BAHA monitors Avian Influenza Cases

Wednesday, January 28th, 2015

On Wednesday, January 14th, the Belize Agriculture Health Authority (BAHA) identified a possible outbreak of Avian Influenza Type A (Influenza type A viruses can infect people, birds, pigs, horses, dogs, marine mammals, and other animals) in two poultry farms in the Spanish Lookout Area. The infected poultry were part of the broiler breeder section of the farm and were immediately contained. Samples were sent to a reference laboratory in the United Stated of America for confirmation and subtyping, and determined that samples are not harmful to humans.Chicken Farm
According to Miguel De Paz, Chief Veterinary Officer and Director of Animal Health Department at BAHA, the infected poultry was identified due to active surveillance. “There were almost no symptoms being shown. We detected the presence of the influenza due to random samplings that we carry out as part of our active surveillance efforts. We constantly are monitoring and testing food products across the country to ensure that the quality is up to par. That is how BAHA was alerted about the Avian Influenza in these farms,” said De Paz. He stated that while BAHA identified the presence of the virus, the subtype could not have been determined without further testing abroad. “There are 144 subtypes of Avian Influenza and out of that, only 18 are harmful. So while we detected the presence of the virus, we could not determine if it was harmful to public consumption. Once the samples were tested in the USA, we were informed that it was a subtype that was not harmful, and that the poultry merely had the flu,” said De Paz.baha
The samples tested confirmed the presence of Avian Influenza H5N2 antibodies in one farm only but not the live virus. BAHA is continuing to test and has detected presence of Avian Influenza Type A in one other farm. “There are very little clinical signs in the affected birds, which may indicate a response to the low pathogenic Avian Influenza H5N2 virus. This virus predominantly affects poultry. There is very low risk for transmission from poultry to humans and there is no evidence of human to human transmission. To date, testing of all surrounding farms continues to confirm that the outbreak is only in those two farms. Containment measures in effect prohibit all poultry and poultry products from exiting the affected farms. In addition, BAHA has set up other control measures, in the Spanish Lookout area, such as movement control of live birds, eggs, and other poultry products. This is a precautionary measure to further protect the poultry industry,” said De Paz.

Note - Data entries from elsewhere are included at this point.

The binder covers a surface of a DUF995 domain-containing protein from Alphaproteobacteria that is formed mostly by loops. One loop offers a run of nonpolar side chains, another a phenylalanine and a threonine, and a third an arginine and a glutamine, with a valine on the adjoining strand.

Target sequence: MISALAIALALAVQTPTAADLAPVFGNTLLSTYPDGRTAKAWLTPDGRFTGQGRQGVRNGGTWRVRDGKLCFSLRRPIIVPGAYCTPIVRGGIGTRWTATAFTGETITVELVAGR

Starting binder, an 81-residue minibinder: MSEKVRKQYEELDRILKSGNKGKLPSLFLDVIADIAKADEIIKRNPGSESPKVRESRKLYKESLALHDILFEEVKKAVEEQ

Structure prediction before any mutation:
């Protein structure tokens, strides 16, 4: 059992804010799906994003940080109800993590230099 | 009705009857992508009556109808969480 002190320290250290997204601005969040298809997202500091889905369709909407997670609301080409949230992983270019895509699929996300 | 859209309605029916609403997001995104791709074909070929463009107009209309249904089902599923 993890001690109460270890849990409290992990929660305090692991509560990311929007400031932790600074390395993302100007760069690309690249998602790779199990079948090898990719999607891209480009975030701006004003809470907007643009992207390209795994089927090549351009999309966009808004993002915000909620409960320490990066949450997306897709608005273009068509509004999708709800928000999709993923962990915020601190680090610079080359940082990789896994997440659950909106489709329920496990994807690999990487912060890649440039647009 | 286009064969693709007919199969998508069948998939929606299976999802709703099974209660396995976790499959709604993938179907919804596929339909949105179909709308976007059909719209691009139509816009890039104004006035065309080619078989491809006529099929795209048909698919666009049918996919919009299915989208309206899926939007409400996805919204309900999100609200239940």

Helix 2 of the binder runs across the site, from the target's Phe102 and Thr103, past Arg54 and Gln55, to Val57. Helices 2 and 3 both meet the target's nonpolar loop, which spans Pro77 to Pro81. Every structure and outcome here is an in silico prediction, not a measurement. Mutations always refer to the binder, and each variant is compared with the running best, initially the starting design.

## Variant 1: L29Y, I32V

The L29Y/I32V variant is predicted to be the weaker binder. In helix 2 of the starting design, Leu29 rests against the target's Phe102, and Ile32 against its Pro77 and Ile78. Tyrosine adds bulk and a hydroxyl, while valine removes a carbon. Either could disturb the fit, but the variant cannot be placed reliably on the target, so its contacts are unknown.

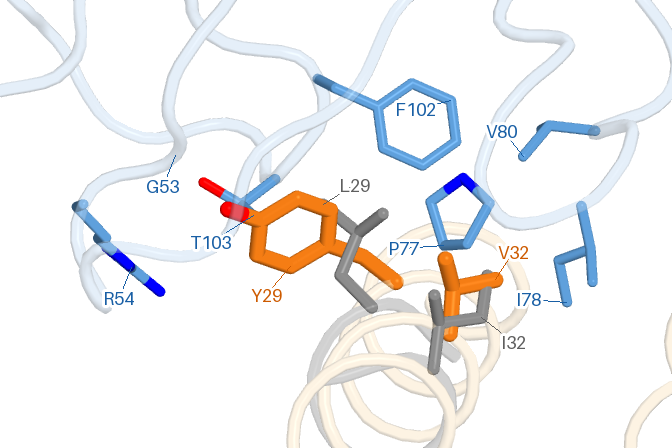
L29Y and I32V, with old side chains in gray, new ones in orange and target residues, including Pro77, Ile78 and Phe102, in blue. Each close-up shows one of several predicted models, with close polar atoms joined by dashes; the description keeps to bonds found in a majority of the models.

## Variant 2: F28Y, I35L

De Paz stated that BAHA will continue monitoring the issue to further ensure that there is an all clear. In the meantime, poultry farmers have been sensitized in the issue and extra measures have been taken on the surveillance at all other poultry farms. “In cases like this, we prefer to be safe than sorry and as such we place containment measures in effect, prohibiting poultry and poultry products making it to the market the minute we get signs of the virus. We are encouraging all farmers to step up their biosecurity and to notify BAHA of any unusual occurrence in their flocks,” said De Paz.